_PROVIDED DATA_
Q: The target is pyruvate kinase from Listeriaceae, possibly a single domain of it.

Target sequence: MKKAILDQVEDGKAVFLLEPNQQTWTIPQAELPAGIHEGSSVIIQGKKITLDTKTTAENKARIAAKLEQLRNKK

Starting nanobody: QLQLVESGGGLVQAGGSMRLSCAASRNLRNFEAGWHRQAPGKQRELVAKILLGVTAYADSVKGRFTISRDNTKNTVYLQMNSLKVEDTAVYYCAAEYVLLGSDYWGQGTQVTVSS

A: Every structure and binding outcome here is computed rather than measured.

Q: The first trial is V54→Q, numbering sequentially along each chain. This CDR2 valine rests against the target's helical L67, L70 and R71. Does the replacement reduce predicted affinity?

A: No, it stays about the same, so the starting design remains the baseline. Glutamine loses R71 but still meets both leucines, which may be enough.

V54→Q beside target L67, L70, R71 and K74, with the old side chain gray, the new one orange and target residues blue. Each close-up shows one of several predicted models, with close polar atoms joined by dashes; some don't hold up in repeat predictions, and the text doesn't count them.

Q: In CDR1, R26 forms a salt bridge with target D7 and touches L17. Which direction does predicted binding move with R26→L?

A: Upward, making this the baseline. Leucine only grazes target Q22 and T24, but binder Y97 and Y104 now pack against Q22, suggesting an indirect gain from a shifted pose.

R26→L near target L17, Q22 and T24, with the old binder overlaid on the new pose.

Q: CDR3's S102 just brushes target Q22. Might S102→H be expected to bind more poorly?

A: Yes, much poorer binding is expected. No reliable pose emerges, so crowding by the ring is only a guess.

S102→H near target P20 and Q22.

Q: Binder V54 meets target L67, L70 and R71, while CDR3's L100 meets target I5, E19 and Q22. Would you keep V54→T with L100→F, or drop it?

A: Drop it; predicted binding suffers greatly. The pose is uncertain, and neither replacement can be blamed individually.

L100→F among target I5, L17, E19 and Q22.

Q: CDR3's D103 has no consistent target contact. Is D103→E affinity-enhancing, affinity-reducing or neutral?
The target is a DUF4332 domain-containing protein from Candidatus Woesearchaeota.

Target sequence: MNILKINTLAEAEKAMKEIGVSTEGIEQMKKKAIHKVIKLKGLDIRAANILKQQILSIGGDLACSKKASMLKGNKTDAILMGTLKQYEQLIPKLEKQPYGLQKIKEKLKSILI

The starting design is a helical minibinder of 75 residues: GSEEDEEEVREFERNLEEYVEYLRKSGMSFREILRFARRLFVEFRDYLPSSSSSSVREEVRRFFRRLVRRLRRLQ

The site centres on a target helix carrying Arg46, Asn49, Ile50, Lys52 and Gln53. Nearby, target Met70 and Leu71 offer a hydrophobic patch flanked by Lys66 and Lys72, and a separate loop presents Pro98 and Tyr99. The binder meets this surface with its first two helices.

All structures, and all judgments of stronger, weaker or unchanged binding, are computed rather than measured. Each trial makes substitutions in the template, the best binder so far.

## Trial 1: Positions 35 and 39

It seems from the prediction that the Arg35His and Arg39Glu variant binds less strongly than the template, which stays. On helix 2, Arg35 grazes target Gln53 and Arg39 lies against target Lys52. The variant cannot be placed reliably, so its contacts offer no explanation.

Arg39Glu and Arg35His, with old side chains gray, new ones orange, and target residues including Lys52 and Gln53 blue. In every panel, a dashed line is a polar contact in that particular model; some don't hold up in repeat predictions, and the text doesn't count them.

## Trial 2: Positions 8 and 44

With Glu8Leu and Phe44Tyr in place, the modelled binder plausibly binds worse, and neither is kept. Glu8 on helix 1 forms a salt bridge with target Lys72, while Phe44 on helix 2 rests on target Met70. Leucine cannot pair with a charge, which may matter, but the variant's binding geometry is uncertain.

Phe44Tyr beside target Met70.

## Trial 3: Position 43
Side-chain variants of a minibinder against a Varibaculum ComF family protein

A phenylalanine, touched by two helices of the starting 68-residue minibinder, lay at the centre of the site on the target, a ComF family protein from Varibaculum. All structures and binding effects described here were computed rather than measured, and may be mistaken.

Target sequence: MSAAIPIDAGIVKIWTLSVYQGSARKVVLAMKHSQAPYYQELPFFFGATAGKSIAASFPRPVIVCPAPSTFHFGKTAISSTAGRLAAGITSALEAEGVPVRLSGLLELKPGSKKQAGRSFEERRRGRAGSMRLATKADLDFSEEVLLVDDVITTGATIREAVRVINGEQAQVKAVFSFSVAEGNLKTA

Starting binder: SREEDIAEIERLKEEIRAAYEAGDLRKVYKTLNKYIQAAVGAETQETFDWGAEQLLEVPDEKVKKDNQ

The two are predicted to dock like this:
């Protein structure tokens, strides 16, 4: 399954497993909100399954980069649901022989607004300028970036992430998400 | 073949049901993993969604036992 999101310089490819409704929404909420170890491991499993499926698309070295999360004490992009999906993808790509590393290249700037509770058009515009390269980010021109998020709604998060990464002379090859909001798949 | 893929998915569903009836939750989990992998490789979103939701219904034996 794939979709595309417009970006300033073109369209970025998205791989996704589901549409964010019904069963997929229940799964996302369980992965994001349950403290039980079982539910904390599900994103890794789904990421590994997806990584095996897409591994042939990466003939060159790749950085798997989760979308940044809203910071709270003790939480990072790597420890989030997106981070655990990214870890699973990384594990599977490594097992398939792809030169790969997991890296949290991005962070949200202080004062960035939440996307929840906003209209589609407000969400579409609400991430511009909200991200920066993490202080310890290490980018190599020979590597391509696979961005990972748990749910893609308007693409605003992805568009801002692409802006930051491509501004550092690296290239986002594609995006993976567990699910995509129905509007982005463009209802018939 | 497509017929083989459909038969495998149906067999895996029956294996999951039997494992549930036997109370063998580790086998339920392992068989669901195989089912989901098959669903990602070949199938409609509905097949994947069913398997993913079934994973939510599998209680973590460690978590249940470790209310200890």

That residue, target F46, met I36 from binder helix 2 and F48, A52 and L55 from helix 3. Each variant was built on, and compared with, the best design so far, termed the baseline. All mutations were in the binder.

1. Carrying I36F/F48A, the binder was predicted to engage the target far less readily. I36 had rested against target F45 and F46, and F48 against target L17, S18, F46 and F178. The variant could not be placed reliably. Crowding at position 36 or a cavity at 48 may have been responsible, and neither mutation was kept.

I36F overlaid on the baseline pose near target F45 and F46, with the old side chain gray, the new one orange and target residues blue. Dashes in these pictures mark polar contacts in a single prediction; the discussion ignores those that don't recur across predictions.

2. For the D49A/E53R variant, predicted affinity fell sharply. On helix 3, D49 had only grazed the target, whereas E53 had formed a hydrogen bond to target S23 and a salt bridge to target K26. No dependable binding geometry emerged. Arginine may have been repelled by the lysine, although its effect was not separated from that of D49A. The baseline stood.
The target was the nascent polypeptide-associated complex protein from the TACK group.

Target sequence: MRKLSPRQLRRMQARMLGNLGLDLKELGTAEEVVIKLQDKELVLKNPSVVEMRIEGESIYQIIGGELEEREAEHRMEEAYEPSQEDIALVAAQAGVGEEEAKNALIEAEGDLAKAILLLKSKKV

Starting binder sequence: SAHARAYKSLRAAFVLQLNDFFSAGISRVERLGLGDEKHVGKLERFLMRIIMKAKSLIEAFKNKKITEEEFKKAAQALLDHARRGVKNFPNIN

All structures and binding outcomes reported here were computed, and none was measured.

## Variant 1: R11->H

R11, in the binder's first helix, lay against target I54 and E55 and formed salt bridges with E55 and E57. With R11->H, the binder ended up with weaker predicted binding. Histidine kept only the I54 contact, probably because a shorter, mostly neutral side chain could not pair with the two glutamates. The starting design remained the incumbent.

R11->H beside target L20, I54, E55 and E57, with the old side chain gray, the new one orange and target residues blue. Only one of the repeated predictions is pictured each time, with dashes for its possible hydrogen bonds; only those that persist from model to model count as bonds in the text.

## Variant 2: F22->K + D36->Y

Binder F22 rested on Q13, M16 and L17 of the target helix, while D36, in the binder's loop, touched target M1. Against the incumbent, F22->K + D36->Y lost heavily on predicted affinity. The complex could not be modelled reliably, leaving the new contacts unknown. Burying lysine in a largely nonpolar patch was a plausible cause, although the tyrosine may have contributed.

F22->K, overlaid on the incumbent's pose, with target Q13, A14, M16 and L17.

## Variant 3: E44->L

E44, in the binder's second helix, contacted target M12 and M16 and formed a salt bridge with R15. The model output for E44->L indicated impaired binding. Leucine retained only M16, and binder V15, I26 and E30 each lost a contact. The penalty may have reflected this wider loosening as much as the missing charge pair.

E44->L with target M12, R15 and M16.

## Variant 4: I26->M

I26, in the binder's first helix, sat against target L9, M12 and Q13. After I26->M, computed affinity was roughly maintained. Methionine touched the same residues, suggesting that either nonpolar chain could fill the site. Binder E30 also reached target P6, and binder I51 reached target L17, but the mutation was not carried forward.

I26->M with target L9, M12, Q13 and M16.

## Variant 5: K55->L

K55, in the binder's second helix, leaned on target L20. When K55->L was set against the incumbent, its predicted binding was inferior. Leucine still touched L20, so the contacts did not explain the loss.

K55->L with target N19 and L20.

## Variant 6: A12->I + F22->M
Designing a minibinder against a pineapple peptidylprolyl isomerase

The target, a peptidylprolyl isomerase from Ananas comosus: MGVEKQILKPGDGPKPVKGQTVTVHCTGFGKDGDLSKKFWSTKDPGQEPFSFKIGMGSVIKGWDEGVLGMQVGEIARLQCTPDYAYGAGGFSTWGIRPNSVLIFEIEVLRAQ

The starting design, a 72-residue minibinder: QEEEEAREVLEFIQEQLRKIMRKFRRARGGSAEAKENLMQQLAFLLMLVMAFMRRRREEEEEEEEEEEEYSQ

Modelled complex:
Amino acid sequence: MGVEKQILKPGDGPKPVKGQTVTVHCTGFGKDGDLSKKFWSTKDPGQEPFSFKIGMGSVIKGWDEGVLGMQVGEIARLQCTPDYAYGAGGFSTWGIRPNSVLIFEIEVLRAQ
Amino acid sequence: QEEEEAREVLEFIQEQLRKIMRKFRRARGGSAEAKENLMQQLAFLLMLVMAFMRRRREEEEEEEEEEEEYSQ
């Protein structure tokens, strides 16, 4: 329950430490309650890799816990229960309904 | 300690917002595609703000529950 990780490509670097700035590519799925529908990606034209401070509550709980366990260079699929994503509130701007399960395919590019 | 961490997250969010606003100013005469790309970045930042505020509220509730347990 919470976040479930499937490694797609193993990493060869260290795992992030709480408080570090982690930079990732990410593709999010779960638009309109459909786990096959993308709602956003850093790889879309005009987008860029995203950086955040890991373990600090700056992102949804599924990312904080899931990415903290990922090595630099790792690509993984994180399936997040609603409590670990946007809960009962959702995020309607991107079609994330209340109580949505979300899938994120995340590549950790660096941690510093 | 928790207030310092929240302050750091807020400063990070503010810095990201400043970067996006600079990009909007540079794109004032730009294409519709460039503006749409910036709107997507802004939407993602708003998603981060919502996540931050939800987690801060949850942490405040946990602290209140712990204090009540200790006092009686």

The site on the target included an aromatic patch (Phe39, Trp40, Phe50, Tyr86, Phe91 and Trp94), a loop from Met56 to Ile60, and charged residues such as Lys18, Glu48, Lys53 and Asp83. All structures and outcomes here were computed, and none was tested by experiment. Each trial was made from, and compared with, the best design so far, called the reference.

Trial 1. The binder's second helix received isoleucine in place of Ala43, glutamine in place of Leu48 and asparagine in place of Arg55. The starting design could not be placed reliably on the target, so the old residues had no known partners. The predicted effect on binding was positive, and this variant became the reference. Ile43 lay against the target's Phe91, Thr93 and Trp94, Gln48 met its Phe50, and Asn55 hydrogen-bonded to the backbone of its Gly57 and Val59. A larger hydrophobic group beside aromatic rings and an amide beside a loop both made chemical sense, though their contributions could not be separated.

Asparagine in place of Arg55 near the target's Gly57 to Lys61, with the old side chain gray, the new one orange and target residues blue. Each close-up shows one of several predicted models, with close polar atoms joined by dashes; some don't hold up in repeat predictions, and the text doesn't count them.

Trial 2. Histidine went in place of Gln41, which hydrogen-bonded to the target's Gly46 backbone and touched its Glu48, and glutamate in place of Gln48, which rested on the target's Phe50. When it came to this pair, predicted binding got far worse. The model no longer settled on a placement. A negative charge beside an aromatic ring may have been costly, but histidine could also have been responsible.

_TASK PROMPT_
Given the records above, reproduce precisely and only the lines between the line holding "## Trial 1: Positions 35 and 39" and the line holding "Side-chain variants of", inclusive.

_SOLUTION TO THIS TASK_
## Trial 1: Positions 35 and 39

It seems from the prediction that the Arg35His and Arg39Glu variant binds less strongly than the template, which stays. On helix 2, Arg35 grazes target Gln53 and Arg39 lies against target Lys52. The variant cannot be placed reliably, so its contacts offer no explanation.

Arg39Glu and Arg35His, with old side chains gray, new ones orange, and target residues including Lys52 and Gln53 blue. In every panel, a dashed line is a polar contact in that particular model; some don't hold up in repeat predictions, and the text doesn't count them.

## Trial 2: Positions 8 and 44

With Glu8Leu and Phe44Tyr in place, the modelled binder plausibly binds worse, and neither is kept. Glu8 on helix 1 forms a salt bridge with target Lys72, while Phe44 on helix 2 rests on target Met70. Leucine cannot pair with a charge, which may matter, but the variant's binding geometry is uncertain.

Phe44Tyr beside target Met70.

## Trial 3: Position 43
Side-chain variants of a minibinder against a Varibaculum ComF family protein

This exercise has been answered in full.